都内給水栓131箇所 残留塩素濃度データ
給水栓No. 残留塩素濃度 給水栓No. 残留塩素濃度 給水栓No. 残留塩素濃度 給水栓No. 残留塩素濃度 給水栓No. 残留塩素濃度
1 0.4 31 0.4 61 0.4 91 0.4 121 0.4
2 0.4 32 0.4 62 0.3 92 0.4 122 0.4
3 0.4 33 0.4 63 0.4 93 0.4 123 0.4
4 0.4 34 0.4 64 0.4 94 0.4 124 0.4
5 0.4 35 0.4 65 0.4 95 0.4 125 0.4
6 0.4 36 0.3 66 0.3 96 0.4 126 0.5
7 0.4 37 0.5 67 0.4 97 0.4 127 0.5
8 0.4 38 0.4 68 0.5 98 0.4 128 0.8
9 0.4 39 0.4 69 0.3 99 0.4 129 0.4
10 0.4 40 0.4 70 0.4 100 0.4 130 0.4
11 0.4 41 0.4 71 0.4 101 0.4 131 0.5

※参照:東京都水道局HP

 

水道水を沸騰させることで塩素がぬける?

まず、「塩素をぬく」よりも「カルキをぬく」のほうが、よく耳にされるかと思います。
塩素とカルキは同じような意味ですが、塩素の種類のひとつとして「次亜塩素酸カルシウム」があり、これがカルキになります。
では水道水をどれほど沸騰させればカルキがぬけるのでしょうか?
カルキをぬく目的としては、先に述べたトリハロメタン(発がん性のある物質)ををぬく必要がり、10分以上の沸騰でほぼ全滅。

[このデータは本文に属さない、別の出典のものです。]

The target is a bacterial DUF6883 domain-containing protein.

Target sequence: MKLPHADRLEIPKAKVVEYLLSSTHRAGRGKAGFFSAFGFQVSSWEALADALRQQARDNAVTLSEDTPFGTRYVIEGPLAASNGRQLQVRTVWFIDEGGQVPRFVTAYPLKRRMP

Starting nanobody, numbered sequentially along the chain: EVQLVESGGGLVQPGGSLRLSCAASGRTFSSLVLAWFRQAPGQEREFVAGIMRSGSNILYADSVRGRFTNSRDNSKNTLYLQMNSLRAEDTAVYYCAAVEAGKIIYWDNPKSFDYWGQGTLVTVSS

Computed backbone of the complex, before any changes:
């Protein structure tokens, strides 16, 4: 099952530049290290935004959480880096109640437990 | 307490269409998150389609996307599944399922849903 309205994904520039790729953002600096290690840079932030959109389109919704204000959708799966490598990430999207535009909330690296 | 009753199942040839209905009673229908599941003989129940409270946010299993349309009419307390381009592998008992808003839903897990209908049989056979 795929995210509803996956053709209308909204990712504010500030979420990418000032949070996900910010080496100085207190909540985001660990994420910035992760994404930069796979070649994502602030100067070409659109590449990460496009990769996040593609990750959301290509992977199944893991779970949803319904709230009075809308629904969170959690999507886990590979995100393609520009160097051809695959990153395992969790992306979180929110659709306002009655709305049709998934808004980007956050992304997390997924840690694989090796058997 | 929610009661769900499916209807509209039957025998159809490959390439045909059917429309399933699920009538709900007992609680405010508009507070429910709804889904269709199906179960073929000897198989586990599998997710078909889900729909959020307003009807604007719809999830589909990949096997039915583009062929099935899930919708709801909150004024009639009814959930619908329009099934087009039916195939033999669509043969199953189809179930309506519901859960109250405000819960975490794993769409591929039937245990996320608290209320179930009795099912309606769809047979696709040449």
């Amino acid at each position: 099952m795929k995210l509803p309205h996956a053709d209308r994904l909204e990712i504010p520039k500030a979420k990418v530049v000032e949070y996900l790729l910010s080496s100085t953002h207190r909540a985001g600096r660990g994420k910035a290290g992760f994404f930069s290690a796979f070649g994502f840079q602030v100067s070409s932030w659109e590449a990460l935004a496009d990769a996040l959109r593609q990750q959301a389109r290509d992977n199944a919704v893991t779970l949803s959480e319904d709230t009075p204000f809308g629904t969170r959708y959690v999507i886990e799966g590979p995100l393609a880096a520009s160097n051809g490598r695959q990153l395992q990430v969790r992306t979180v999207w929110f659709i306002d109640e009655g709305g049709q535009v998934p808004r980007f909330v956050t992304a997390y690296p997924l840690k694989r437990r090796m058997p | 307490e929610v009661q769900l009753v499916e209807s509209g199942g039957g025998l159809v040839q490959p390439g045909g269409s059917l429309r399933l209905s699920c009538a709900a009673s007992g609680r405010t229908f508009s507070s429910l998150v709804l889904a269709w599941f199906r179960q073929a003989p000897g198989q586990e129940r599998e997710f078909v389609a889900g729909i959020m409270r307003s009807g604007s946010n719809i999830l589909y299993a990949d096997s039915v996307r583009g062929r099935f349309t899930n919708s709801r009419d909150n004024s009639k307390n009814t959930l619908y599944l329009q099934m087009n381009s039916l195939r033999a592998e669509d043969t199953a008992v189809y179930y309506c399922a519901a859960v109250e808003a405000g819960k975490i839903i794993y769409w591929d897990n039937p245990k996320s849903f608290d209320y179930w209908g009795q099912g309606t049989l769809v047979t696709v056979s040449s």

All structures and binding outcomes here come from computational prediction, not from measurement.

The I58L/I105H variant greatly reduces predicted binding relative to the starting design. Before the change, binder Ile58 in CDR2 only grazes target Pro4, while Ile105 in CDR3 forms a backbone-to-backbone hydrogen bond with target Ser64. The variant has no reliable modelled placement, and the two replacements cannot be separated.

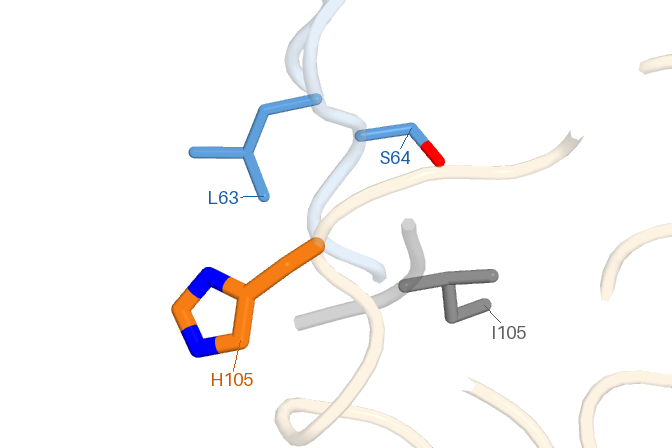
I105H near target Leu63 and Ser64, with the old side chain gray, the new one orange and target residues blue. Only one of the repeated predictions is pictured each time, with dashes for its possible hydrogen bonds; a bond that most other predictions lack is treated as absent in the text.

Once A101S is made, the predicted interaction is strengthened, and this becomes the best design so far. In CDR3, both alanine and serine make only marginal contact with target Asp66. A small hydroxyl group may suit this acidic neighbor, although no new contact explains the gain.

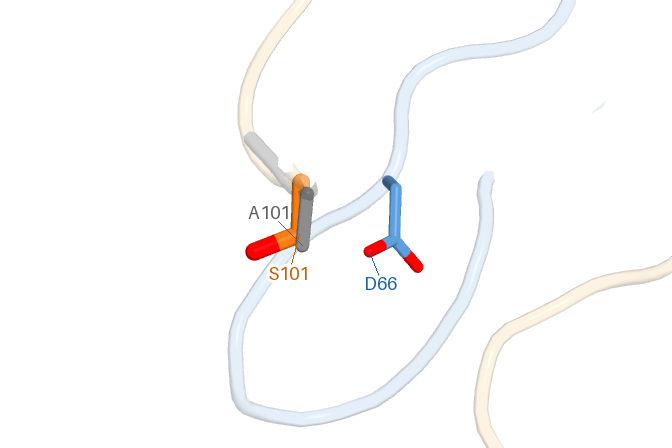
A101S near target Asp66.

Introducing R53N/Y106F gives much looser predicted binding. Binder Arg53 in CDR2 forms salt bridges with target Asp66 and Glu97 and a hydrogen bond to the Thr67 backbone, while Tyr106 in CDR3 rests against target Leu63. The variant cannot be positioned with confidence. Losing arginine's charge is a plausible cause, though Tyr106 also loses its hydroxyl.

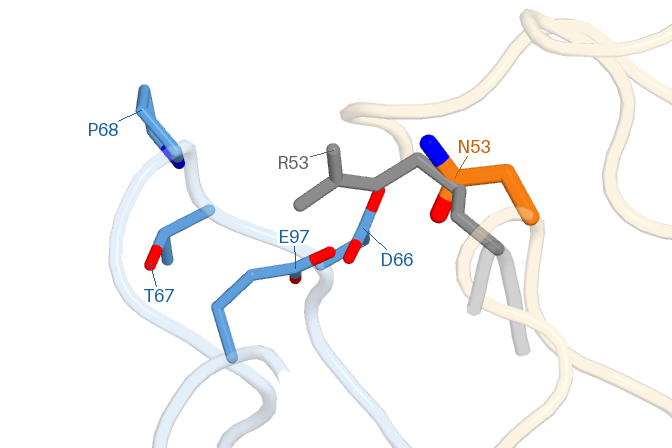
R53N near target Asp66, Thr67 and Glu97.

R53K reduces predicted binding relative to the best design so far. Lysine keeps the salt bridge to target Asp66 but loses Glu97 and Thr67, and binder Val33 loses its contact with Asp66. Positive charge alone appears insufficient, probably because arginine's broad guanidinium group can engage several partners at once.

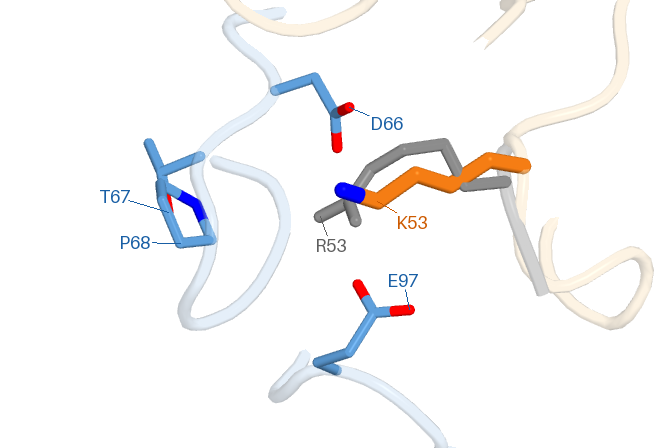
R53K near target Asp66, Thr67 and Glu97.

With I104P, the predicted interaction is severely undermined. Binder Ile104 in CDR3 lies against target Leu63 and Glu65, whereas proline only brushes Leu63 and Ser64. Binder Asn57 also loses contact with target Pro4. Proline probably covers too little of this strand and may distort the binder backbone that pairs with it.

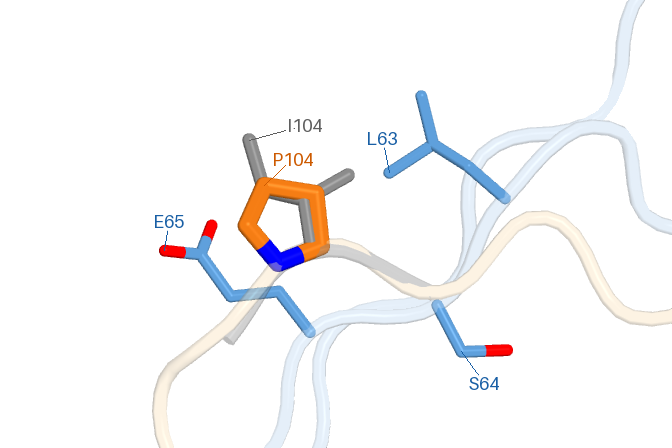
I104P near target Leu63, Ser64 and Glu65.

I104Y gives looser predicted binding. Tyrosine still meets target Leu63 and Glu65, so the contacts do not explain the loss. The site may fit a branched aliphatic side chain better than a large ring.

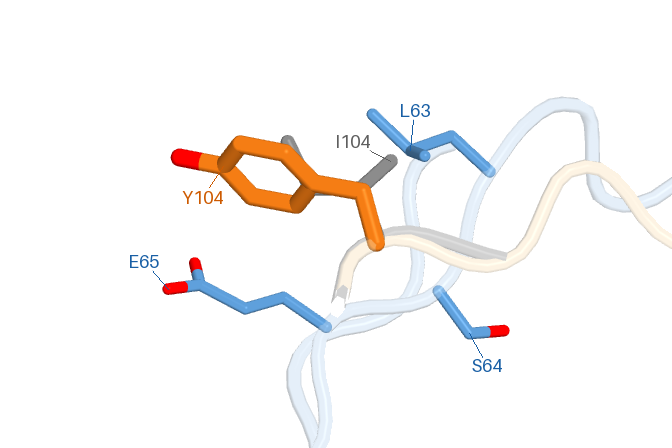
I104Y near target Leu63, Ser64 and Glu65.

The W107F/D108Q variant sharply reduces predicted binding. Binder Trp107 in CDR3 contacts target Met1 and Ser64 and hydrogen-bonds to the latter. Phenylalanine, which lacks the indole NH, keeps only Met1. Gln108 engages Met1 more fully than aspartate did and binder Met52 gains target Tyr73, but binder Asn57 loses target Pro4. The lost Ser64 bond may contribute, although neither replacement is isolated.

3分ほどだと半減しかしません。
10分ほどの沸騰は長時間に感じるかもしれませんが、より安全を求めるのであれば沸騰させることが必要です。

日本の水道水のpH値は?

 

水が酸性であるかアルカリ性であるかを示す数値として、pH(ピーエッチ)と呼ばれるものがあり、0から14までの数値で決められます。
すっぱい味のするものは酸性であり、苦い味がするものはアルカリ性になります。日本の水道水に関しては、水道水質基準値でpH値が「5.8以上8.6以下」で定められています。
水道施設の腐食等を防止する観点から、中性付近の値にあることが望ましいとされています。

まとめ

日本の水道水は世界でもトップレベルの水質を誇っており、生涯飲みつづけても健康に被害が出ないほどの厳しい検査項目により管理されています。
しかし、大気汚染や森林破壊による様々な条件で水が汚れ、その分水道水に塩素などの有害物質を多く含めなければならない状況になってしまう可能性があります。
また水質以外に、水道管や貯水タンクをみると、衛生面では疑問が残るのが現状です。
これら水道水の実態を正しく理解した上で、水道水との付き合い方を検討していきましょう。